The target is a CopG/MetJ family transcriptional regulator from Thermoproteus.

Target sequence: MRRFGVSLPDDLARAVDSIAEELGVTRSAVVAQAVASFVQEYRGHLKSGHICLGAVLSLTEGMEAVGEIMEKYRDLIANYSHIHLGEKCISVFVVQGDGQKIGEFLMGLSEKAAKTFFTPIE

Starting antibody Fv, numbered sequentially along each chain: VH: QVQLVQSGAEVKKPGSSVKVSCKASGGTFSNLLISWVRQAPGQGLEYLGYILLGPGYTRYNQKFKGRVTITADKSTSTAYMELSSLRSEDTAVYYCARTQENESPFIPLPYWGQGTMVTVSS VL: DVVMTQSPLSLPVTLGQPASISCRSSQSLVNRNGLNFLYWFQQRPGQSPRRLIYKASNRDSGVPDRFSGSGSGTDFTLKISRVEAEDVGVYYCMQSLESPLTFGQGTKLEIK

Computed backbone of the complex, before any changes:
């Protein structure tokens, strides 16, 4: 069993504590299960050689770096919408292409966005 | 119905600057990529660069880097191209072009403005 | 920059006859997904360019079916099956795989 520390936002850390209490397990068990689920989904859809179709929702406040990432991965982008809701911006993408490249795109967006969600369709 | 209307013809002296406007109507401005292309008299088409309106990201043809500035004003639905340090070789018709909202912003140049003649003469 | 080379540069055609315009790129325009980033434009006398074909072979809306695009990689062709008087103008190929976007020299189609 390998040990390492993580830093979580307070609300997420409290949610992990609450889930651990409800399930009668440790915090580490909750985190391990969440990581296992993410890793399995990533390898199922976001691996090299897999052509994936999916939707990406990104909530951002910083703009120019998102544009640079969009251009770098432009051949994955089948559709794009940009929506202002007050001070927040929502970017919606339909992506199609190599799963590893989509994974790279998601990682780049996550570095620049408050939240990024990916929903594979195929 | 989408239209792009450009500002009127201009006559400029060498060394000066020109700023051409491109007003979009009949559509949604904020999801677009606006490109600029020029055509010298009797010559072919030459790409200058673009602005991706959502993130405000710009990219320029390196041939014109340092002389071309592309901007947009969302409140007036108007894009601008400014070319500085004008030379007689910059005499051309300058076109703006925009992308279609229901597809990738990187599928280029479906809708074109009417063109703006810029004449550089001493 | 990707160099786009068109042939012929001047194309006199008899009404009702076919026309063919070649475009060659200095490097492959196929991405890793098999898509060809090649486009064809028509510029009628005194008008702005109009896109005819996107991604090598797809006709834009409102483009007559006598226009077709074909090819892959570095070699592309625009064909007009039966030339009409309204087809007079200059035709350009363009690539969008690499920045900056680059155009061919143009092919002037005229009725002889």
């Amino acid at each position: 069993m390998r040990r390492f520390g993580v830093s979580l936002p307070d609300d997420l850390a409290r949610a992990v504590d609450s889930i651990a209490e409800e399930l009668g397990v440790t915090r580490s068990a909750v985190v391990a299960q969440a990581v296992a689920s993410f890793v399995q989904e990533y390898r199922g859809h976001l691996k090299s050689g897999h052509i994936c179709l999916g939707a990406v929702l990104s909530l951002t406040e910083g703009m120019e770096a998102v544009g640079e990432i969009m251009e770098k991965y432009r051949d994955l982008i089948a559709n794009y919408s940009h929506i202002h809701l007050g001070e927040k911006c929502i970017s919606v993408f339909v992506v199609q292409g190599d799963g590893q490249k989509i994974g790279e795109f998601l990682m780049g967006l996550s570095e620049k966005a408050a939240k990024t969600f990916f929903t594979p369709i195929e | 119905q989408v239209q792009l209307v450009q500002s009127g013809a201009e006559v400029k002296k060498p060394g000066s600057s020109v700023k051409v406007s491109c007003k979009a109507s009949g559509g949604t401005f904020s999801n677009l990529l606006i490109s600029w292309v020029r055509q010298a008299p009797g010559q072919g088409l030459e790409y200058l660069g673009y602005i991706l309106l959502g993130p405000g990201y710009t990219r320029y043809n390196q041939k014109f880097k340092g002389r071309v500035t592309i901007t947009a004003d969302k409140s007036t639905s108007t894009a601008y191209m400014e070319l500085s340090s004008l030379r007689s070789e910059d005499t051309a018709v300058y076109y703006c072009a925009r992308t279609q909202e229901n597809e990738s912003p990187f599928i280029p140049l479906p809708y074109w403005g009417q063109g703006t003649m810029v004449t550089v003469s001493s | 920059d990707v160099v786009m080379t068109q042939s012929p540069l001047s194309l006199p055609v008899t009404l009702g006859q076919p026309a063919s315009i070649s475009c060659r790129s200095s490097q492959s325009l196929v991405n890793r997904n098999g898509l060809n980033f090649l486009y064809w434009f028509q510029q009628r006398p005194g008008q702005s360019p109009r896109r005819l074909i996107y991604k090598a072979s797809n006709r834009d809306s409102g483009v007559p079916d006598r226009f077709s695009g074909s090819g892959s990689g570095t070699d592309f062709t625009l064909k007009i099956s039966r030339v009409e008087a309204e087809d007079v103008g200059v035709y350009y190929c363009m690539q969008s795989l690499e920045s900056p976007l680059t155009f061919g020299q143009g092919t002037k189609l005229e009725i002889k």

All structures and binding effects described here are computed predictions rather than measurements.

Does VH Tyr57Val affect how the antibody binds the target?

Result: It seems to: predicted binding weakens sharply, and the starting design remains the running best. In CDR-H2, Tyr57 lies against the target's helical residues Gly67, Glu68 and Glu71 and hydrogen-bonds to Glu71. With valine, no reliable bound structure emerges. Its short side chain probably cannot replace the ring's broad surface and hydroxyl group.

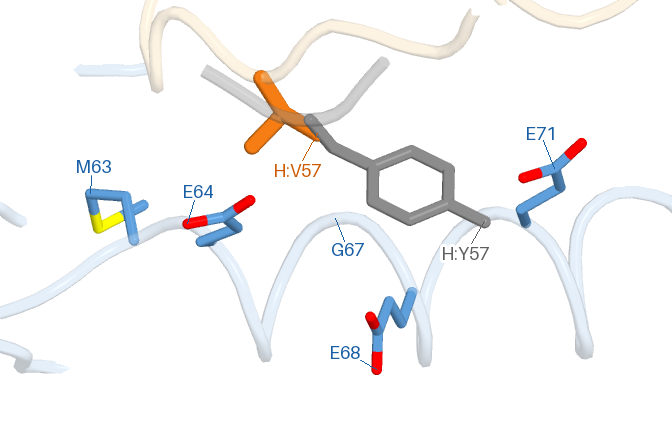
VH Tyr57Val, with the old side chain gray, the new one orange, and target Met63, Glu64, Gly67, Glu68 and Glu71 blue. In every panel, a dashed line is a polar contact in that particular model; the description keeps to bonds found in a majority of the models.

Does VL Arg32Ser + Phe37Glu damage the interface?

**PROBLEM DETAILS**
Return exactly what appears above, from the first line of the entries to the line with "Computed backbone of", inclusive.

**ANSWER SECTION**
The target is a CopG/MetJ family transcriptional regulator from Thermoproteus.

Target sequence: MRRFGVSLPDDLARAVDSIAEELGVTRSAVVAQAVASFVQEYRGHLKSGHICLGAVLSLTEGMEAVGEIMEKYRDLIANYSHIHLGEKCISVFVVQGDGQKIGEFLMGLSEKAAKTFFTPIE

Starting antibody Fv, numbered sequentially along each chain: VH: QVQLVQSGAEVKKPGSSVKVSCKASGGTFSNLLISWVRQAPGQGLEYLGYILLGPGYTRYNQKFKGRVTITADKSTSTAYMELSSLRSEDTAVYYCARTQENESPFIPLPYWGQGTMVTVSS VL: DVVMTQSPLSLPVTLGQPASISCRSSQSLVNRNGLNFLYWFQQRPGQSPRRLIYKASNRDSGVPDRFSGSGSGTDFTLKISRVEAEDVGVYYCMQSLESPLTFGQGTKLEIK

Computed backbone of the complex, before any changes:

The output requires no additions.